**Problem to work on**
Print every entry again exactly, with no pictures.
================================
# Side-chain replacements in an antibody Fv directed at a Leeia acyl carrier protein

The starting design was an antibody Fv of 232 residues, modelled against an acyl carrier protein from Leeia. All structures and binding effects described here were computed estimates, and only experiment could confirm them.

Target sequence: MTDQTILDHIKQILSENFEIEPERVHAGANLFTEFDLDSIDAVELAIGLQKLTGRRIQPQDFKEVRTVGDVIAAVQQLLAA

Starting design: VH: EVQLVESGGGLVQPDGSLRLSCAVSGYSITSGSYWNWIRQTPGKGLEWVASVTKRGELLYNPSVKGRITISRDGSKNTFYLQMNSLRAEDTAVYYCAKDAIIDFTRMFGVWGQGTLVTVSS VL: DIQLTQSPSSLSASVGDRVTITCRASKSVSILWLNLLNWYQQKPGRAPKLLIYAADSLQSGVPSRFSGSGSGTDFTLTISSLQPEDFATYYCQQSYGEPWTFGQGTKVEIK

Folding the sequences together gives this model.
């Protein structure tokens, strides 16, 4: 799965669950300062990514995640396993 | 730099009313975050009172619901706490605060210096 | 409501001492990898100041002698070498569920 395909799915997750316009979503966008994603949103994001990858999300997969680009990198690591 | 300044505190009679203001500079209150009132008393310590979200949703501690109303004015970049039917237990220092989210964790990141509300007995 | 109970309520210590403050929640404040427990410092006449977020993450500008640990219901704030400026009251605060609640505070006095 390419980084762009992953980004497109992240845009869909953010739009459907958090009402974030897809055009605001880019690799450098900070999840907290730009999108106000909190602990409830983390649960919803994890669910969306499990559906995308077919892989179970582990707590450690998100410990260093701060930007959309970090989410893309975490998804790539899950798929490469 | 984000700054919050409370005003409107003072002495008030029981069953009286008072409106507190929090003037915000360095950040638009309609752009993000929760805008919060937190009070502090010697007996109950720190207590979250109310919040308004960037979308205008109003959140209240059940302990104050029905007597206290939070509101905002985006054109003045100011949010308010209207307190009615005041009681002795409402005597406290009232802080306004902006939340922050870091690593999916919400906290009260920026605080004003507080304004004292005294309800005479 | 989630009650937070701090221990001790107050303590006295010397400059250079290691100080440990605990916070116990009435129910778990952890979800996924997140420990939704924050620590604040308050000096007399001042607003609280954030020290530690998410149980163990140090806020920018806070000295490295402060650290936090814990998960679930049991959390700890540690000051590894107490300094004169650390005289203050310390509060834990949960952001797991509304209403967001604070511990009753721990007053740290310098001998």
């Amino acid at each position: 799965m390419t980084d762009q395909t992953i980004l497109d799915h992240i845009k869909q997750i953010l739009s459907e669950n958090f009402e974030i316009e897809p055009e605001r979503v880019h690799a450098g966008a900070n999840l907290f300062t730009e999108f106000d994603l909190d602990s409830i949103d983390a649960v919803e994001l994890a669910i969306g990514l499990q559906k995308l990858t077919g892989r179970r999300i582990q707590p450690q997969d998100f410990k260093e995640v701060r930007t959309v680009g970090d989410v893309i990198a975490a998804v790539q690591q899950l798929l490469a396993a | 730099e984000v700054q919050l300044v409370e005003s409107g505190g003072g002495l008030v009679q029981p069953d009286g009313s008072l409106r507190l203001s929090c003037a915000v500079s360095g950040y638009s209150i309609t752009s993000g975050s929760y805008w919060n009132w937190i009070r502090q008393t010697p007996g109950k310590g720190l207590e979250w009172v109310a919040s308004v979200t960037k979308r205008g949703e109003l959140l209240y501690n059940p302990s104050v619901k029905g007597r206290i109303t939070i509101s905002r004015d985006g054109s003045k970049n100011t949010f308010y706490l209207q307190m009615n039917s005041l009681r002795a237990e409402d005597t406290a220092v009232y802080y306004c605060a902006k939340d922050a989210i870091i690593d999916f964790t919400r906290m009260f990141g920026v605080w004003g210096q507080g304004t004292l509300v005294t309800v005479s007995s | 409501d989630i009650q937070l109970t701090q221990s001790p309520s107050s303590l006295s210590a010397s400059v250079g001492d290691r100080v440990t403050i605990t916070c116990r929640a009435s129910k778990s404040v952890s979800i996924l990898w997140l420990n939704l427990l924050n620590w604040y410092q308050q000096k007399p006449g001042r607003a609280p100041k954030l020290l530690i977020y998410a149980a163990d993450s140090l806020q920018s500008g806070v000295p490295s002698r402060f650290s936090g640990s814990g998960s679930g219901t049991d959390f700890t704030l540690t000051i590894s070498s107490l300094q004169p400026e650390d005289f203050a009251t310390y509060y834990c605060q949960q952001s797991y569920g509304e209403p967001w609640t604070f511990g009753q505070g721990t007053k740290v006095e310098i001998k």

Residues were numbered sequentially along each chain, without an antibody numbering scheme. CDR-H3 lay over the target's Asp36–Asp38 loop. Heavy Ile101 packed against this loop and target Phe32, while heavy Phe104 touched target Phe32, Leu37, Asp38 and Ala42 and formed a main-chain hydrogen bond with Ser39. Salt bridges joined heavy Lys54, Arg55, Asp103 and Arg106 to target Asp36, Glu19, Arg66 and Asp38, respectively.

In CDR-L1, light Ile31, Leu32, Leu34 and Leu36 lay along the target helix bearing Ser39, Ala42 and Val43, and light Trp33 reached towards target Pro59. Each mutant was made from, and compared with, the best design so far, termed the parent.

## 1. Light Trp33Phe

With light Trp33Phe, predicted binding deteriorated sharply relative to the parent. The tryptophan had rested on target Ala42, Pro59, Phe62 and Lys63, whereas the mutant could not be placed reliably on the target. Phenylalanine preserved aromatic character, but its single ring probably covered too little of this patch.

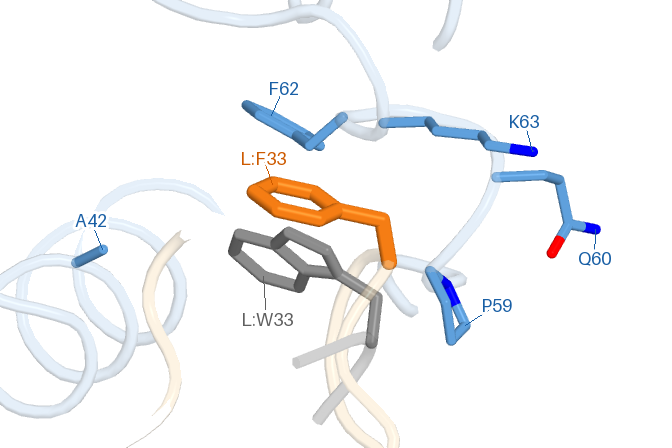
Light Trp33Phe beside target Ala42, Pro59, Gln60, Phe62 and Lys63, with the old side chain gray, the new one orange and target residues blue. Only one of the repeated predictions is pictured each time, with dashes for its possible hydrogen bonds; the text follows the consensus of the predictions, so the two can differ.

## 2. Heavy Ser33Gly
================================
**Output for this exercise**
# Side-chain replacements in an antibody Fv directed at a Leeia acyl carrier protein

The starting design was an antibody Fv of 232 residues, modelled against an acyl carrier protein from Leeia. All structures and binding effects described here were computed estimates, and only experiment could confirm them.

Target sequence: MTDQTILDHIKQILSENFEIEPERVHAGANLFTEFDLDSIDAVELAIGLQKLTGRRIQPQDFKEVRTVGDVIAAVQQLLAA

Starting design: VH: EVQLVESGGGLVQPDGSLRLSCAVSGYSITSGSYWNWIRQTPGKGLEWVASVTKRGELLYNPSVKGRITISRDGSKNTFYLQMNSLRAEDTAVYYCAKDAIIDFTRMFGVWGQGTLVTVSS VL: DIQLTQSPSSLSASVGDRVTITCRASKSVSILWLNLLNWYQQKPGRAPKLLIYAADSLQSGVPSRFSGSGSGTDFTLTISSLQPEDFATYYCQQSYGEPWTFGQGTKVEIK

Folding the sequences together gives this model.
């Protein structure tokens, strides 16, 4: 799965669950300062990514995640396993 | 730099009313975050009172619901706490605060210096 | 409501001492990898100041002698070498569920 395909799915997750316009979503966008994603949103994001990858999300997969680009990198690591 | 300044505190009679203001500079209150009132008393310590979200949703501690109303004015970049039917237990220092989210964790990141509300007995 | 109970309520210590403050929640404040427990410092006449977020993450500008640990219901704030400026009251605060609640505070006095 390419980084762009992953980004497109992240845009869909953010739009459907958090009402974030897809055009605001880019690799450098900070999840907290730009999108106000909190602990409830983390649960919803994890669910969306499990559906995308077919892989179970582990707590450690998100410990260093701060930007959309970090989410893309975490998804790539899950798929490469 | 984000700054919050409370005003409107003072002495008030029981069953009286008072409106507190929090003037915000360095950040638009309609752009993000929760805008919060937190009070502090010697007996109950720190207590979250109310919040308004960037979308205008109003959140209240059940302990104050029905007597206290939070509101905002985006054109003045100011949010308010209207307190009615005041009681002795409402005597406290009232802080306004902006939340922050870091690593999916919400906290009260920026605080004003507080304004004292005294309800005479 | 989630009650937070701090221990001790107050303590006295010397400059250079290691100080440990605990916070116990009435129910778990952890979800996924997140420990939704924050620590604040308050000096007399001042607003609280954030020290530690998410149980163990140090806020920018806070000295490295402060650290936090814990998960679930049991959390700890540690000051590894107490300094004169650390005289203050310390509060834990949960952001797991509304209403967001604070511990009753721990007053740290310098001998």
């Amino acid at each position: 799965m390419t980084d762009q395909t992953i980004l497109d799915h992240i845009k869909q997750i953010l739009s459907e669950n958090f009402e974030i316009e897809p055009e605001r979503v880019h690799a450098g966008a900070n999840l907290f300062t730009e999108f106000d994603l909190d602990s409830i949103d983390a649960v919803e994001l994890a669910i969306g990514l499990q559906k995308l990858t077919g892989r179970r999300i582990q707590p450690q997969d998100f410990k260093e995640v701060r930007t959309v680009g970090d989410v893309i990198a975490a998804v790539q690591q899950l798929l490469a396993a | 730099e984000v700054q919050l300044v409370e005003s409107g505190g003072g002495l008030v009679q029981p069953d009286g009313s008072l409106r507190l203001s929090c003037a915000v500079s360095g950040y638009s209150i309609t752009s993000g975050s929760y805008w919060n009132w937190i009070r502090q008393t010697p007996g109950k310590g720190l207590e979250w009172v109310a919040s308004v979200t960037k979308r205008g949703e109003l959140l209240y501690n059940p302990s104050v619901k029905g007597r206290i109303t939070i509101s905002r004015d985006g054109s003045k970049n100011t949010f308010y706490l209207q307190m009615n039917s005041l009681r002795a237990e409402d005597t406290a220092v009232y802080y306004c605060a902006k939340d922050a989210i870091i690593d999916f964790t919400r906290m009260f990141g920026v605080w004003g210096q507080g304004t004292l509300v005294t309800v005479s007995s | 409501d989630i009650q937070l109970t701090q221990s001790p309520s107050s303590l006295s210590a010397s400059v250079g001492d290691r100080v440990t403050i605990t916070c116990r929640a009435s129910k778990s404040v952890s979800i996924l990898w997140l420990n939704l427990l924050n620590w604040y410092q308050q000096k007399p006449g001042r607003a609280p100041k954030l020290l530690i977020y998410a149980a163990d993450s140090l806020q920018s500008g806070v000295p490295s002698r402060f650290s936090g640990s814990g998960s679930g219901t049991d959390f700890t704030l540690t000051i590894s070498s107490l300094q004169p400026e650390d005289f203050a009251t310390y509060y834990c605060q949960q952001s797991y569920g509304e209403p967001w609640t604070f511990g009753q505070g721990t007053k740290v006095e310098i001998k």

Residues were numbered sequentially along each chain, without an antibody numbering scheme. CDR-H3 lay over the target's Asp36–Asp38 loop. Heavy Ile101 packed against this loop and target Phe32, while heavy Phe104 touched target Phe32, Leu37, Asp38 and Ala42 and formed a main-chain hydrogen bond with Ser39. Salt bridges joined heavy Lys54, Arg55, Asp103 and Arg106 to target Asp36, Glu19, Arg66 and Asp38, respectively.

In CDR-L1, light Ile31, Leu32, Leu34 and Leu36 lay along the target helix bearing Ser39, Ala42 and Val43, and light Trp33 reached towards target Pro59. Each mutant was made from, and compared with, the best design so far, termed the parent.

## 1. Light Trp33Phe

With light Trp33Phe, predicted binding deteriorated sharply relative to the parent. The tryptophan had rested on target Ala42, Pro59, Phe62 and Lys63, whereas the mutant could not be placed reliably on the target. Phenylalanine preserved aromatic character, but its single ring probably covered too little of this patch.

Light Trp33Phe beside target Ala42, Pro59, Gln60, Phe62 and Lys63, with the old side chain gray, the new one orange and target residues blue. Only one of the repeated predictions is pictured each time, with dashes for its possible hydrogen bonds; the text follows the consensus of the predictions, so the two can differ.

## 2. Heavy Ser33Gly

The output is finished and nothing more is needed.